MEMO
Aan : College van B&W
Van : G. te Brummelstroete en A. Maathuis Datum
Onderwerp
: :
09 april 2018
Financieel tekort Wmo/Jeugdwet in het boekjaar 2017 Zaaknummer : 215113
Aanleiding
Recent is duidelijk geworden dat het sociaal domein (Wmo en Jeugdzorg) het boekjaar 2017 zal afsluiten met een negatief resultaat. Vooralsnog is dit resultaat bepaald op € 1.656.000,- negatief. In de onderstaande memo volgt een toelichting op dit tekort.
Het resultaat en eerdere prognoses
Grondslag voor de financiële beoordeling van de uitvoering van het sociaal domein is de afspraak in het coalitieakkoord, dat de nieuwe taken in het sociaal domein worden uitgevoerd met de middelen die we daarvoor door het rijk beschikbaar krijgen gesteld.
In eerdere prognoses is steeds voorspeld dat er een positief resultaat zou volgen dan wel dat het resultaat in ieder geval neutraal zou zijn.
Grondslag voor deze voorspelling was de ontwikkeling van de kosten, waarbij de beleving was dat de verwerking van de kosten integer (juist, volledig en tijdig) was.
In 2017 zijn de lasten voor het eerst verwerkt met het gegevensknooppunt. Na wat
aanloopproblemen, is dit systeem voorspoedig gaan werken. Daarbij ontstond het beeld dat we bij waren.
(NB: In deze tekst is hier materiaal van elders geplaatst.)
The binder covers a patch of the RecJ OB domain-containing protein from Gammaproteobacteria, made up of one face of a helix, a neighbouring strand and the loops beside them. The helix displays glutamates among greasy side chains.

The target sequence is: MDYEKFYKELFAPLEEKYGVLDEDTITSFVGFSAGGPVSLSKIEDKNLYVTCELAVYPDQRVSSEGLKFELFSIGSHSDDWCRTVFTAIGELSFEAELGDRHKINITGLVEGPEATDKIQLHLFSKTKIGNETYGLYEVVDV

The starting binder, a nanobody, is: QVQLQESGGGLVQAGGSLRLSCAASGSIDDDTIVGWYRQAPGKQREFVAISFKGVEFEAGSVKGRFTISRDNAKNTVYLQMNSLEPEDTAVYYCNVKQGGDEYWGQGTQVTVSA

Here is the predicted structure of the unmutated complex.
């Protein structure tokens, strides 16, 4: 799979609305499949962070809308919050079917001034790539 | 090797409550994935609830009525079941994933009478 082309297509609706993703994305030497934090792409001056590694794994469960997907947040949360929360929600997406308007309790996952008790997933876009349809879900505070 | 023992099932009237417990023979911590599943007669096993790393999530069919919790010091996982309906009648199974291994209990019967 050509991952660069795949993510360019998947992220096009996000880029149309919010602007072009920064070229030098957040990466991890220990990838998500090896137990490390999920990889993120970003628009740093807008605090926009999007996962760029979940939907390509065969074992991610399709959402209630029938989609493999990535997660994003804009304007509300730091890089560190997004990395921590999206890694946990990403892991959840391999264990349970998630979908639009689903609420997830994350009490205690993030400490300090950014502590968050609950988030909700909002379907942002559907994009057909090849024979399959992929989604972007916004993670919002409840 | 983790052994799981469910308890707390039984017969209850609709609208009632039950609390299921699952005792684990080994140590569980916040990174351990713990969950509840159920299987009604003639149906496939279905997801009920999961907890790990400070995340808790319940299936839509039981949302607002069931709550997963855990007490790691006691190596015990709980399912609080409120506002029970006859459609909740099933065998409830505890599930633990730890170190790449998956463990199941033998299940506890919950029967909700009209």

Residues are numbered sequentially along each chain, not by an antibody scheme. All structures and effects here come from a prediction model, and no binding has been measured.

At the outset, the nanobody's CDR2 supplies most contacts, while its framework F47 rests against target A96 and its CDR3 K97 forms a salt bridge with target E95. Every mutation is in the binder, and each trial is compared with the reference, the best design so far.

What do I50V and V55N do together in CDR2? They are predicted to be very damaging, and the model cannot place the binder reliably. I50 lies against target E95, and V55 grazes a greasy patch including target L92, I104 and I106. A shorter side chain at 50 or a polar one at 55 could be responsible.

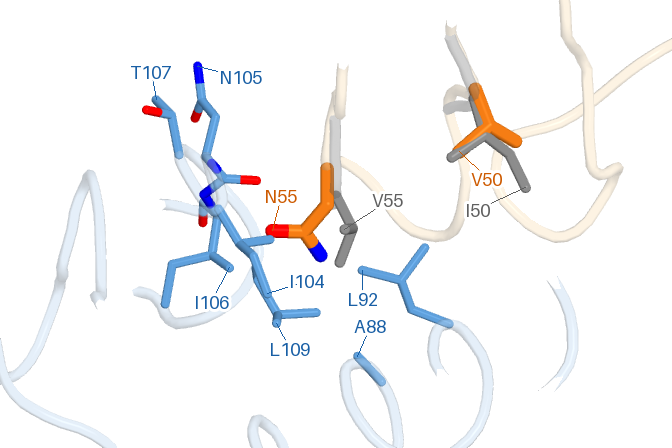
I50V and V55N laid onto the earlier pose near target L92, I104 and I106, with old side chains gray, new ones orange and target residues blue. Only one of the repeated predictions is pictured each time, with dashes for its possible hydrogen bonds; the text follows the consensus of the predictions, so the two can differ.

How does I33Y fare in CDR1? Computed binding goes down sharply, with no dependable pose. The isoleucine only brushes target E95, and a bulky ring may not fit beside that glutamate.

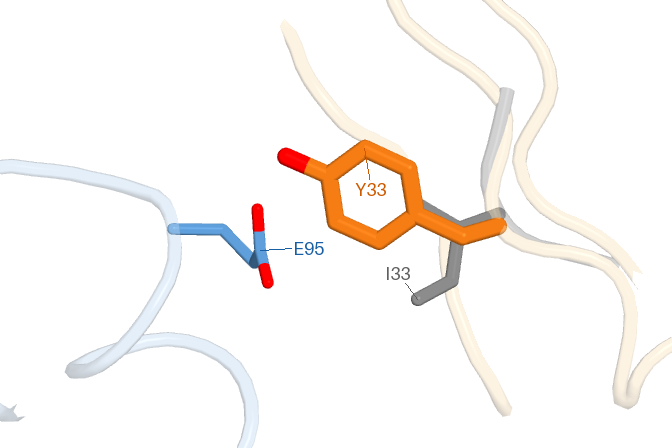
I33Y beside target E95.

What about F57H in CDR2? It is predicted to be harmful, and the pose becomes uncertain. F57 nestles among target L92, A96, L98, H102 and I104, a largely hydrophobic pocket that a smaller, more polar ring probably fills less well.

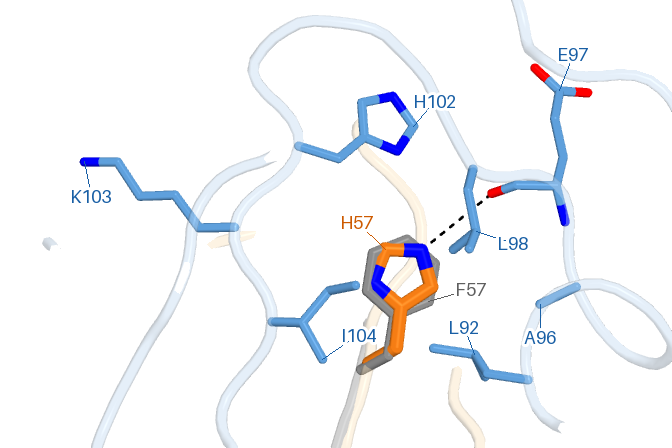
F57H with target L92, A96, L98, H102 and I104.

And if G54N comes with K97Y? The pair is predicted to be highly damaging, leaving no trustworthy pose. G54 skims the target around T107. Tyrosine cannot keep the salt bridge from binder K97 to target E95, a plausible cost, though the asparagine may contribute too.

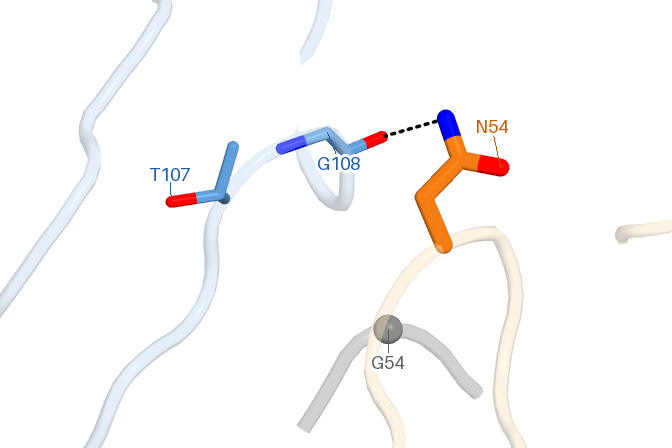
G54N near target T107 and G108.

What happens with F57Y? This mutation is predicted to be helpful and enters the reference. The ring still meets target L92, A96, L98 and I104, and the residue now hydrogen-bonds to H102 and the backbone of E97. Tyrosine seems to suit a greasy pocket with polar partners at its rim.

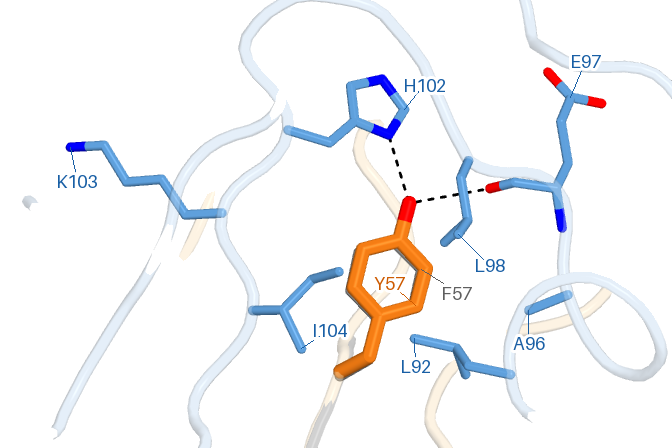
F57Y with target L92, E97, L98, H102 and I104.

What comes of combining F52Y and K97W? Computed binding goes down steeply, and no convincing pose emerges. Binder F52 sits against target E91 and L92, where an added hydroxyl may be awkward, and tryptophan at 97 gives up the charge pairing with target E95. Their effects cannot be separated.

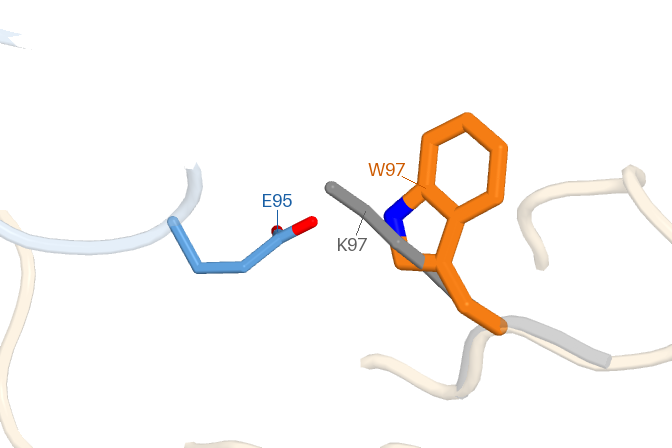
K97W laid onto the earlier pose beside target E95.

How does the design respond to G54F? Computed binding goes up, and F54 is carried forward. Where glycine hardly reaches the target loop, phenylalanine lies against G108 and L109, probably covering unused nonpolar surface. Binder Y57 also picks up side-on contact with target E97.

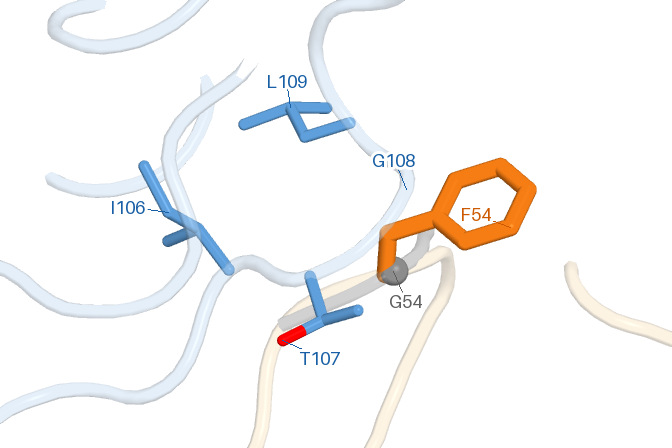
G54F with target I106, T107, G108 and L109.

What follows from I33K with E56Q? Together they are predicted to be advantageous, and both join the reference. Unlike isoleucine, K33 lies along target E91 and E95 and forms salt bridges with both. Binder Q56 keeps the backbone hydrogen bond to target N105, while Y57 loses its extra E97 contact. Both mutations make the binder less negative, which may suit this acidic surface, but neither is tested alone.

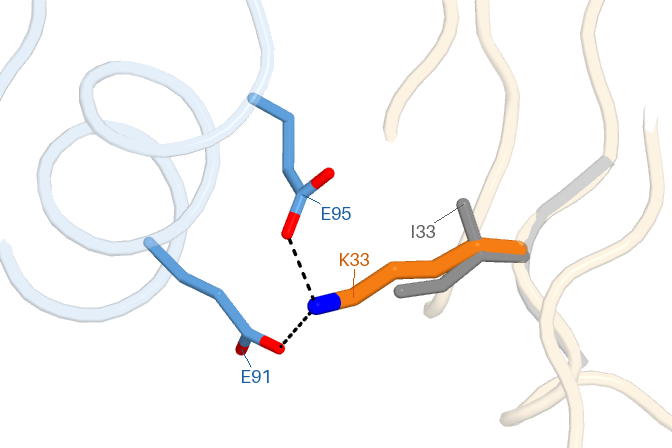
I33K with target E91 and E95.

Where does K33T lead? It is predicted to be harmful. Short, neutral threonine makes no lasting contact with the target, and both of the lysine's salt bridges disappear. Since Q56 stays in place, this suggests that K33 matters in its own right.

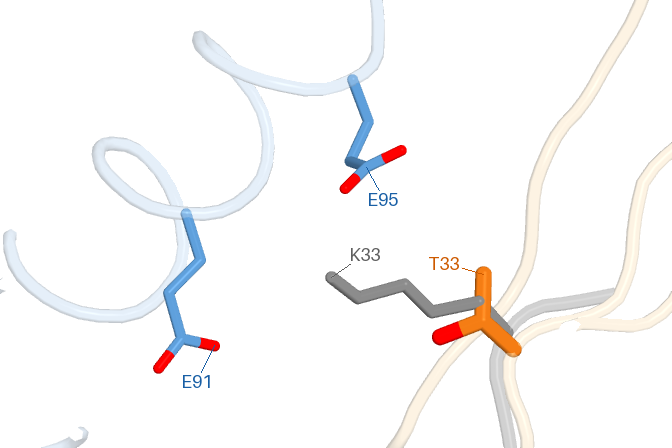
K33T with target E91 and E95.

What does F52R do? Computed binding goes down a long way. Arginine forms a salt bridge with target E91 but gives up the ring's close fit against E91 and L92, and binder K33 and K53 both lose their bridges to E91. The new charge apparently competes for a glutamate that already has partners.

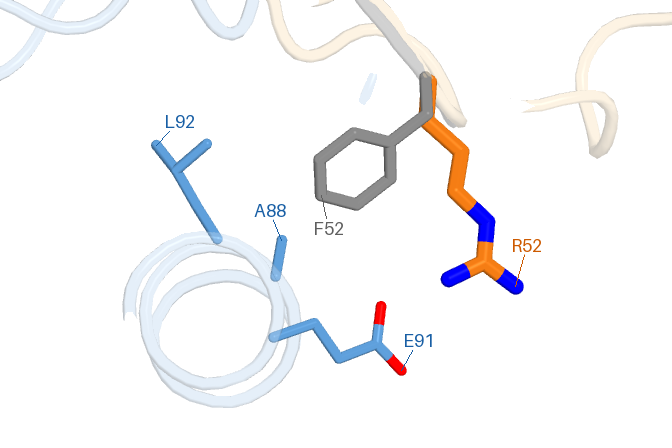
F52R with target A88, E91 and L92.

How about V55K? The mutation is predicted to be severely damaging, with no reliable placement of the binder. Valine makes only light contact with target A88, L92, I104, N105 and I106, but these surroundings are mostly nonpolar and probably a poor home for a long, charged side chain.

Daarnaast is er sprake van een verdere daling van de kosten voor PGB en was het saldo begin januari 2018 te bepalen op € 900.000,- voordelig. De portefeuillehouders Wmo/Jeugd en Financiën zijn al eerder geïnformeerd over de financiële stand van zaken eind oktober 2017; het saldo eindigde toen ook op bijna € 800.000,- voordelig.
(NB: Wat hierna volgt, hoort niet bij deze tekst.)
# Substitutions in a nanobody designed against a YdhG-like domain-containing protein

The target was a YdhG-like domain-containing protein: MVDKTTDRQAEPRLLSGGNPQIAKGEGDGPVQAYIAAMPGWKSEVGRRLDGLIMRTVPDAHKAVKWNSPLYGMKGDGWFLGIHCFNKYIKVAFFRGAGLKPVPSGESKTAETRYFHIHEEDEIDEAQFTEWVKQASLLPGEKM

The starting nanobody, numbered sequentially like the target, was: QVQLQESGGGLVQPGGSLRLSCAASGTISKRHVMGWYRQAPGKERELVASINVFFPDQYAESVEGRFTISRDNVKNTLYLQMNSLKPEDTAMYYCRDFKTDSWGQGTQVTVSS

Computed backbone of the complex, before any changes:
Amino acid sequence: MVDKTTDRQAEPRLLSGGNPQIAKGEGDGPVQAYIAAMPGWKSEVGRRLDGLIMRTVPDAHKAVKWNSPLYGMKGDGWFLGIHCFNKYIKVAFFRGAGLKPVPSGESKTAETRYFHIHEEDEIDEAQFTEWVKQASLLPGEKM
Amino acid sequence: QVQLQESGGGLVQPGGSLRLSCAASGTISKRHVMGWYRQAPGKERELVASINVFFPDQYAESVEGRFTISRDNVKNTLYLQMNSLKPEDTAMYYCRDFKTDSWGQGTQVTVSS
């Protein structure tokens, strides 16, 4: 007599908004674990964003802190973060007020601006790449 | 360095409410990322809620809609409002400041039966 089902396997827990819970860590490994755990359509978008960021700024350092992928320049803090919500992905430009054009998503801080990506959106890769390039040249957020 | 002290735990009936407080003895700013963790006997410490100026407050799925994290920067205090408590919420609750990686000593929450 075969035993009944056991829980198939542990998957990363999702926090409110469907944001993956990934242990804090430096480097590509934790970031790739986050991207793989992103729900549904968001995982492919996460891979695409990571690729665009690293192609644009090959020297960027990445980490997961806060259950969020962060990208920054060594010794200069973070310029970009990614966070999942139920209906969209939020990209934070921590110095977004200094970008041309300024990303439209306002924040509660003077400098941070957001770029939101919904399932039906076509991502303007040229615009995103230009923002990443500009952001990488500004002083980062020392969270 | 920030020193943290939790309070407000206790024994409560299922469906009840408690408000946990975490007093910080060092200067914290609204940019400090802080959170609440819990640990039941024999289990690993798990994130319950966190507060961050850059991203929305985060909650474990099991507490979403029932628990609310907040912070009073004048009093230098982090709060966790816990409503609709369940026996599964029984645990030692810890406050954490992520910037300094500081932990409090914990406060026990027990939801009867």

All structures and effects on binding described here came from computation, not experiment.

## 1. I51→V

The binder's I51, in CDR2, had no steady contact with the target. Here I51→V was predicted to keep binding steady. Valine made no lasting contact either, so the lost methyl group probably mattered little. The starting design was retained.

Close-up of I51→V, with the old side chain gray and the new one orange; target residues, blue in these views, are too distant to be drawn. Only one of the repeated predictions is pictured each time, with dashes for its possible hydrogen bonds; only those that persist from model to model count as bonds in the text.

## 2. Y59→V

Na 8 januari 2018 zijn er echter nog € 1,4 miljoen aan lasten verwerkt met betrekking tot 2017 via het gegevensknooppunt. Bovendien leverde het afsluiten van DBC’s in de jeugdzorg ook nog eens lasten op tot een bedrag van € 1,1 miljoen. In korte tijd is daarmee een positief saldo veranderd in een negatief saldo zoals hierboven genoemd.
Oorzaken van het tekort
Het Rijk heeft in de decentralisatie nooit voorgeschreven welke bedragen aan te houden voor specifieke vormen van zorg. Uitgangspunt is juist dat de middelen die beschikbaar zijn, volledig ontschot ingezet kunnen worden voor de nieuwe taken. De begroting die voor 2017 is bepaald en waartegen de rekeningcijfers nu worden afgezet, zijn grotendeels gebaseerd op realisatiecijfers uit 2015 en 2016.
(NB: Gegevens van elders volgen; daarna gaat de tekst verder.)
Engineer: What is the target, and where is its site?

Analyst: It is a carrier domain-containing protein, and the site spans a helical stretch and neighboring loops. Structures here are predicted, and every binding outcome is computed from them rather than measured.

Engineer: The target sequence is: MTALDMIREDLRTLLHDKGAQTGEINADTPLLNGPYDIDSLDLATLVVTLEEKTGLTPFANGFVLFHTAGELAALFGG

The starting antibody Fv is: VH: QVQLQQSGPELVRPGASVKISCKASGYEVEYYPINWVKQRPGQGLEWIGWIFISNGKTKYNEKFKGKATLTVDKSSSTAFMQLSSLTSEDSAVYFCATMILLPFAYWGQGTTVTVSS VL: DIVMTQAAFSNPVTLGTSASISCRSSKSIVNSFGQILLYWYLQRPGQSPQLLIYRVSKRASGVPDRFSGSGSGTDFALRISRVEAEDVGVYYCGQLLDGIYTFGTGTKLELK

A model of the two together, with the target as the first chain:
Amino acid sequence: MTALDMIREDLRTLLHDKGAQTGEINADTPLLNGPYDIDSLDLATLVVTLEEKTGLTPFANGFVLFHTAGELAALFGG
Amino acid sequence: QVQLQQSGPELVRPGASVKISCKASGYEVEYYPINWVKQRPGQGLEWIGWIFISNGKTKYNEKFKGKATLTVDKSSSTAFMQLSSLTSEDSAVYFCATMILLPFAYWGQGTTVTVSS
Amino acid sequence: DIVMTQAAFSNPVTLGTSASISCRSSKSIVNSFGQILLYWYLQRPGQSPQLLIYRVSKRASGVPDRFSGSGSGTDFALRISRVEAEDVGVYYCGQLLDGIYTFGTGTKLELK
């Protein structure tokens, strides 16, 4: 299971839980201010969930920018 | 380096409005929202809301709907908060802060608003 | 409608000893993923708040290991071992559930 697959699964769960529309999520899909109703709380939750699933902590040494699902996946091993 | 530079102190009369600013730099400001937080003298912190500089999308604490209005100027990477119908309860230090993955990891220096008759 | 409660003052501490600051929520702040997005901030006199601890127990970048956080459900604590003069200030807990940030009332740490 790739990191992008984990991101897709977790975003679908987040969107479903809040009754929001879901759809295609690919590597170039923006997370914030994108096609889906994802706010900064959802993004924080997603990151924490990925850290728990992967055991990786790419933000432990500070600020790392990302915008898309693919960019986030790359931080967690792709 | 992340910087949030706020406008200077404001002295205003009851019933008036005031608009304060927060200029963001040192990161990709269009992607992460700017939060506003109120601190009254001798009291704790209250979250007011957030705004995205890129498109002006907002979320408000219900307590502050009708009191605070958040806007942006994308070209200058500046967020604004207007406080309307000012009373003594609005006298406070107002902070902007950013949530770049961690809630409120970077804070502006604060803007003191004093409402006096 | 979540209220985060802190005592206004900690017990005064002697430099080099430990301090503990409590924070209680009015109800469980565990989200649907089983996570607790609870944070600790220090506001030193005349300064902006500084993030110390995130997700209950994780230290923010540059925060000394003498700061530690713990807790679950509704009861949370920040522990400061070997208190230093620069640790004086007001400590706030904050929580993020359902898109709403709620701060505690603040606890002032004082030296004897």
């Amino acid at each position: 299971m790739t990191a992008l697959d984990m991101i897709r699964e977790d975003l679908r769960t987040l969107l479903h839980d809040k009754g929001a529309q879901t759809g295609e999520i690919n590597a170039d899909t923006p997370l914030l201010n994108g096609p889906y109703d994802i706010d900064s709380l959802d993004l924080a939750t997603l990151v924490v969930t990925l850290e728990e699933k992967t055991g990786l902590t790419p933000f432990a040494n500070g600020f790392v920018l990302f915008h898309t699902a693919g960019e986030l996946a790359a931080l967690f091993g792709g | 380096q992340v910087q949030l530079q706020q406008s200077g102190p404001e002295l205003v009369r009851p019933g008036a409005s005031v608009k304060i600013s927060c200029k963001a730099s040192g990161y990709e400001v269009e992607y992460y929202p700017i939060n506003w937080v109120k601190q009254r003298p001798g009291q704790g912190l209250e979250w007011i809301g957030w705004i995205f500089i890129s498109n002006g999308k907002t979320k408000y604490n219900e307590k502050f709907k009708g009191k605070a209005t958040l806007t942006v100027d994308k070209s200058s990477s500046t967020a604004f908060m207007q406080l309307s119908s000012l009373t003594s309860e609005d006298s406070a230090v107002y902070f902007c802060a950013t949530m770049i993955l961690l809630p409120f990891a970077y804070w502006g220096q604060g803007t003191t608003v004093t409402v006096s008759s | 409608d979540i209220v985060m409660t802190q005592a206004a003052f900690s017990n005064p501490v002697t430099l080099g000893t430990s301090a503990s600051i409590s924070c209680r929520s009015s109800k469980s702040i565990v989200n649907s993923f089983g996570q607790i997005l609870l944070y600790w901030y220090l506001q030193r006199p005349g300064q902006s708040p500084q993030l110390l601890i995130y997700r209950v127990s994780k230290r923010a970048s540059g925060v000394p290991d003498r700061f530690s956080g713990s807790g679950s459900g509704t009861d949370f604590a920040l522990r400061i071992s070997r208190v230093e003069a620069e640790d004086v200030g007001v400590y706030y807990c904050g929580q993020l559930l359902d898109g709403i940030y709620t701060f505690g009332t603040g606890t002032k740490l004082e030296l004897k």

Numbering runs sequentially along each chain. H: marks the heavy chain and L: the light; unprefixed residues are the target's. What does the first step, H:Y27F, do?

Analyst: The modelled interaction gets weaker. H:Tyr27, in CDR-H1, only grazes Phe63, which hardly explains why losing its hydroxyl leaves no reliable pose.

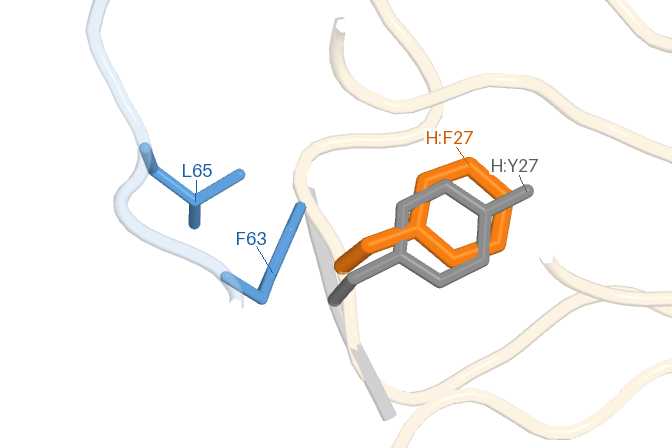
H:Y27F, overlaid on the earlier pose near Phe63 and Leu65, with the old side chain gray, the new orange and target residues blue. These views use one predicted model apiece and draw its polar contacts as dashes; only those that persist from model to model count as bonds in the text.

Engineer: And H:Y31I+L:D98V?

2017: verdere inkomstendaling
Ook is het van belang om te constateren dat 2017 het laatste jaar is waarin een forse bezuiniging wordt toegepast op de integratie-uitkering sociaal domein. Was de uitkering in 2016 nog € 20 miljoen. In 2017 is dit bedrag teruggebracht tot € 18,1 miljoen.
Voor de cijfers wordt verwezen naar de meegestuurde bijlage.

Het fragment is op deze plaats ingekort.